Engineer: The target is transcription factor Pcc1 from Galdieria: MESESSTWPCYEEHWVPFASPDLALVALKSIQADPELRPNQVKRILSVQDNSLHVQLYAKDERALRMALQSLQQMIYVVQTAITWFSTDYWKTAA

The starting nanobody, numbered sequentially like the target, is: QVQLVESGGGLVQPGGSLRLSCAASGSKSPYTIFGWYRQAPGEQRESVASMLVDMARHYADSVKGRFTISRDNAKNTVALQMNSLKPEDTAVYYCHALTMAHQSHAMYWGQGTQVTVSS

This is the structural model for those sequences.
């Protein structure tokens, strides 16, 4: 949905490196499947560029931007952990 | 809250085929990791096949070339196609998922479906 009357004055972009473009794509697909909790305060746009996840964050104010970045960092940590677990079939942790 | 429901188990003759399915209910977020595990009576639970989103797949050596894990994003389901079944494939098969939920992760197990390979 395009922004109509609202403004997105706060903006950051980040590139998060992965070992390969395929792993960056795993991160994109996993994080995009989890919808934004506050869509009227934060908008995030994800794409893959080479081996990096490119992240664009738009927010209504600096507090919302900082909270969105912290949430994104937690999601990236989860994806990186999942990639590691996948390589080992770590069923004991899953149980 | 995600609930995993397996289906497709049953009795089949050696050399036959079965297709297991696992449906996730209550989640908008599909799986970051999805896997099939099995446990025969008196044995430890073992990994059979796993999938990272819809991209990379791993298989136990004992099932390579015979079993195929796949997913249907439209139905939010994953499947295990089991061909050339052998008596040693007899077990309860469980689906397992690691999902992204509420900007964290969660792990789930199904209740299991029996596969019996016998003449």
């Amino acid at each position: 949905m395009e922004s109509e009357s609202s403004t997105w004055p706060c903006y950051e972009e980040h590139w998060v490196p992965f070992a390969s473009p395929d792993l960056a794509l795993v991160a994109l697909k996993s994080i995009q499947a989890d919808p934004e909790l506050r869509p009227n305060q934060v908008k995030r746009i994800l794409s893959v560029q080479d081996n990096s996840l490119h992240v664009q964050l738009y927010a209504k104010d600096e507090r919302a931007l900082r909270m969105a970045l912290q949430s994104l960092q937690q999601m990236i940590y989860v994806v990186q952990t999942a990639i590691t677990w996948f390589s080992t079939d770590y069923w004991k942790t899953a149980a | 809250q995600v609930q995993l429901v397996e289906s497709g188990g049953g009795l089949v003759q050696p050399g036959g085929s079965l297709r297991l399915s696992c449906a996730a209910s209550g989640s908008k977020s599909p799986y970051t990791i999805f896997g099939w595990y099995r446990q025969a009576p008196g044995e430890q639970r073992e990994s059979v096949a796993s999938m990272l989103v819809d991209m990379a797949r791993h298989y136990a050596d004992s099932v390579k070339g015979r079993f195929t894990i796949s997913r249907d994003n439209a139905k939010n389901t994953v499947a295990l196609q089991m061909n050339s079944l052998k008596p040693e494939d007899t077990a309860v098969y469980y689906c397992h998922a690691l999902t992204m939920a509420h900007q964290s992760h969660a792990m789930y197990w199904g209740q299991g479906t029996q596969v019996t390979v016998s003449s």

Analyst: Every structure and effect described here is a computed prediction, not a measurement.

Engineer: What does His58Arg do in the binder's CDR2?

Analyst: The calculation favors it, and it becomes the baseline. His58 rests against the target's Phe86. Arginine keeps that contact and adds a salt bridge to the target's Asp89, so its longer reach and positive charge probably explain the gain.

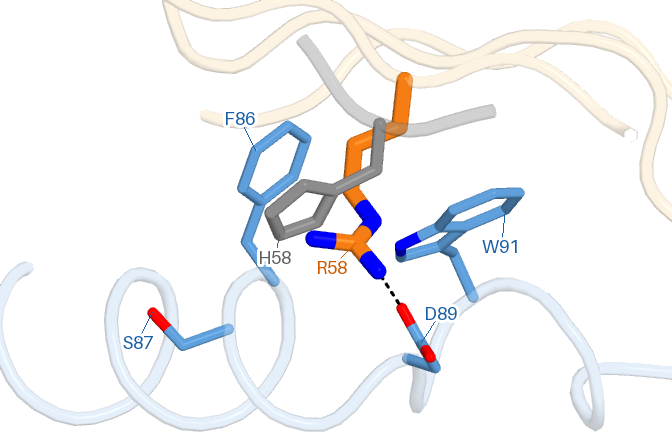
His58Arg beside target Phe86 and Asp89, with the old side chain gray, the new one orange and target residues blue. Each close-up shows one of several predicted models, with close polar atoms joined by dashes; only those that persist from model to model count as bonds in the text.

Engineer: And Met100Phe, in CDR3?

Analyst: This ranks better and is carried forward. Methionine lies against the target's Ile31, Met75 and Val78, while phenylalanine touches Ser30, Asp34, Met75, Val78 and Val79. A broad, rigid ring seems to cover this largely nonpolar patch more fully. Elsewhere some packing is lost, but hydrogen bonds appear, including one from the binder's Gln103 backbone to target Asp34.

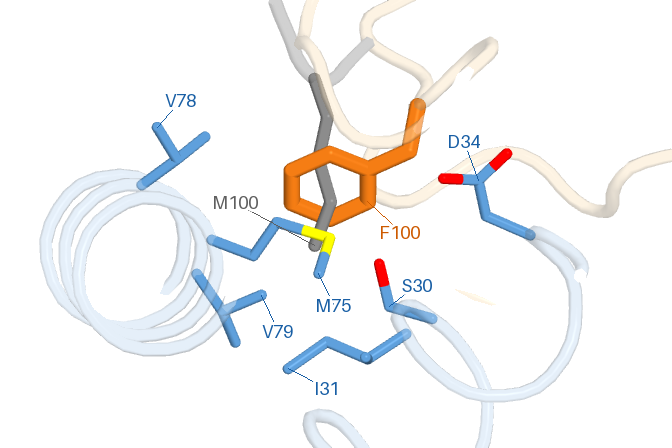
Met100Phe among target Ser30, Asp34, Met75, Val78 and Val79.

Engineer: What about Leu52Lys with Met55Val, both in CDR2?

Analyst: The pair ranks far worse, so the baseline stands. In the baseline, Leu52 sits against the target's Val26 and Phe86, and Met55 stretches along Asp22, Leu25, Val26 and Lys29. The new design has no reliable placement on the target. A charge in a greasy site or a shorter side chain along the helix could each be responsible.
━━━━━━
Your answer should be the exact lines above from the one with "acid at each" through the one with "Analyst: The calculation", both included, and nothing besides.

């Amino acid at each position: 949905m395009e922004s109509e009357s609202s403004t997105w004055p706060c903006y950051e972009e980040h590139w998060v490196p992965f070992a390969s473009p395929d792993l960056a794509l795993v991160a994109l697909k996993s994080i995009q499947a989890d919808p934004e909790l506050r869509p009227n305060q934060v908008k995030r746009i994800l794409s893959v560029q080479d081996n990096s996840l490119h992240v664009q964050l738009y927010a209504k104010d600096e507090r919302a931007l900082r909270m969105a970045l912290q949430s994104l960092q937690q999601m990236i940590y989860v994806v990186q952990t999942a990639i590691t677990w996948f390589s080992t079939d770590y069923w004991k942790t899953a149980a | 809250q995600v609930q995993l429901v397996e289906s497709g188990g049953g009795l089949v003759q050696p050399g036959g085929s079965l297709r297991l399915s696992c449906a996730a209910s209550g989640s908008k977020s599909p799986y970051t990791i999805f896997g099939w595990y099995r446990q025969a009576p008196g044995e430890q639970r073992e990994s059979v096949a796993s999938m990272l989103v819809d991209m990379a797949r791993h298989y136990a050596d004992s099932v390579k070339g015979r079993f195929t894990i796949s997913r249907d994003n439209a139905k939010n389901t994953v499947a295990l196609q089991m061909n050339s079944l052998k008596p040693e494939d007899t077990a309860v098969y469980y689906c397992h998922a690691l999902t992204m939920a509420h900007q964290s992760h969660a792990m789930y197990w199904g209740q299991g479906t029996q596969v019996t390979v016998s003449s």

Analyst: Every structure and effect described here is a computed prediction, not a measurement.

Engineer: What does His58Arg do in the binder's CDR2?

Analyst: The calculation favors it, and it becomes the baseline. His58 rests against the target's Phe86. Arginine keeps that contact and adds a salt bridge to the target's Asp89, so its longer reach and positive charge probably explain the gain.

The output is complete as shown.